I don't know what equation to use. Any help would be greatly appreciated.

You know the KE of the electrons. They can pass this quantized energy to the hydrogen atom. Set this equal to 13.6v

http://musr.physics.ubc.ca/~jess/hr/skept/QM1D/node4.html

or
12.87>13.6 (1/n^2 - 1/m^2) What n, m will work? The longest wavelength will occur at the least energy, or n is very large, and m is infinity. So the question bothers me, if it read calculate the shortest wavelength, then energy would be as close to 12.87 as possible, the highest frequency (low wavelength). So if it is that, then n=1, m=very large will work. Then
12.87=plancks constant(c/lambda) and you can calculate lambda. But again, this is the shortest wavelength.
Check my thinking.

To calculate the wavelength of light emitted with the longest possible wavelength, we can use the equation:

λ = hc/E

Where:
λ is the wavelength of light emitted,
h is the Planck's constant (6.626 x 10^-34 J.s),
c is the speed of light in vacuum (3 x 10^8 m/s),
and E is the energy of the emitted photon.

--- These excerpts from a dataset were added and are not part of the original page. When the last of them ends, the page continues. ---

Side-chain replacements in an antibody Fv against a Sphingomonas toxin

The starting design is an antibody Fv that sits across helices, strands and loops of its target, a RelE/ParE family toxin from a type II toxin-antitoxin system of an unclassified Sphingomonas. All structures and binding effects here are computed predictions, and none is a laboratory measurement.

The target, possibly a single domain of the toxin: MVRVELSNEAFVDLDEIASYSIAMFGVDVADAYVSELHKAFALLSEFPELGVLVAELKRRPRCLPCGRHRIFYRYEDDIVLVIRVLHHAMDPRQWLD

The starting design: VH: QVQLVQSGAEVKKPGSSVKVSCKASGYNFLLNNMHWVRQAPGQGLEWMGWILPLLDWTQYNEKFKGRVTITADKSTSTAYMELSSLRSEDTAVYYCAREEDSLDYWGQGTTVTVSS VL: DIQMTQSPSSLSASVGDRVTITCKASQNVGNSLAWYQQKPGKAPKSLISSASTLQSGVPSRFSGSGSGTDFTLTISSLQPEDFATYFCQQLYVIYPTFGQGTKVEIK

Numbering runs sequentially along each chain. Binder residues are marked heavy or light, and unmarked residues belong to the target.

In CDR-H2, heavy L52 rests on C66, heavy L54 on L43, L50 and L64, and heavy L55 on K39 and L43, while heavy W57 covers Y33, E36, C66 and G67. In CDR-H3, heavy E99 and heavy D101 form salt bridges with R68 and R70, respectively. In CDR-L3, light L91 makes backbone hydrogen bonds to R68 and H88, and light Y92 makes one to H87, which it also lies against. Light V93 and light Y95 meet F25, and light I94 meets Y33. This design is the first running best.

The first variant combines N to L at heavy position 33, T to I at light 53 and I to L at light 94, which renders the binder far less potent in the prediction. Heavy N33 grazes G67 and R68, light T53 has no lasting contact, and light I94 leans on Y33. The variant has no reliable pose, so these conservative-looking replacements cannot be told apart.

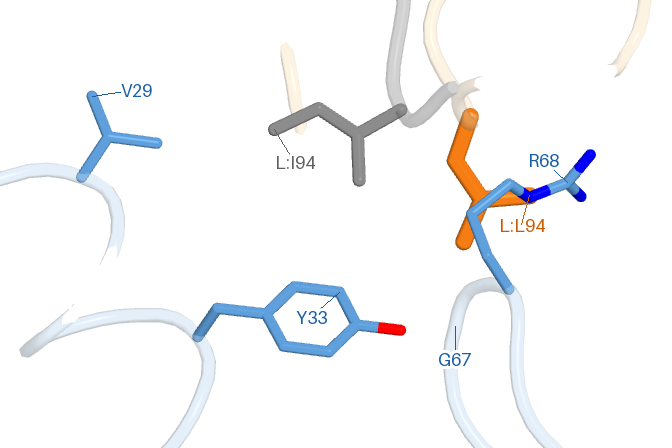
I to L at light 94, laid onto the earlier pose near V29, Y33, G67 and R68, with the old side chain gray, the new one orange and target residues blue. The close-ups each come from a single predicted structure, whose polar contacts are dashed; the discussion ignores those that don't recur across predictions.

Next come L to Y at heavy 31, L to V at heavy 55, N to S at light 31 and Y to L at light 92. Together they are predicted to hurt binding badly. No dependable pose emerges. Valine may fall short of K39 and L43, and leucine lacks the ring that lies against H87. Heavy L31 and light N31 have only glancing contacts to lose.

In this case, we need to find the energy of the emitted photon.

The energy of a photon can be calculated using the equation:

E = qV

Where:
E is the energy of the photon,
q is the charge of the electron (1.6 x 10^-19 C),
and V is the potential difference (12.87 V).

Substituting the values, we have:

E = (1.6 x 10^-19 C) * (12.87 V)
E = 2.052 x 10^-18 J

Now, we can substitute the value of E back into the first equation to find the wavelength:

λ = (6.626 x 10^-34 J.s) * (3 x 10^8 m/s) / (2.052 x 10^-18 J)

Calculating this will give you the wavelength of light emitted with the longest possible wavelength.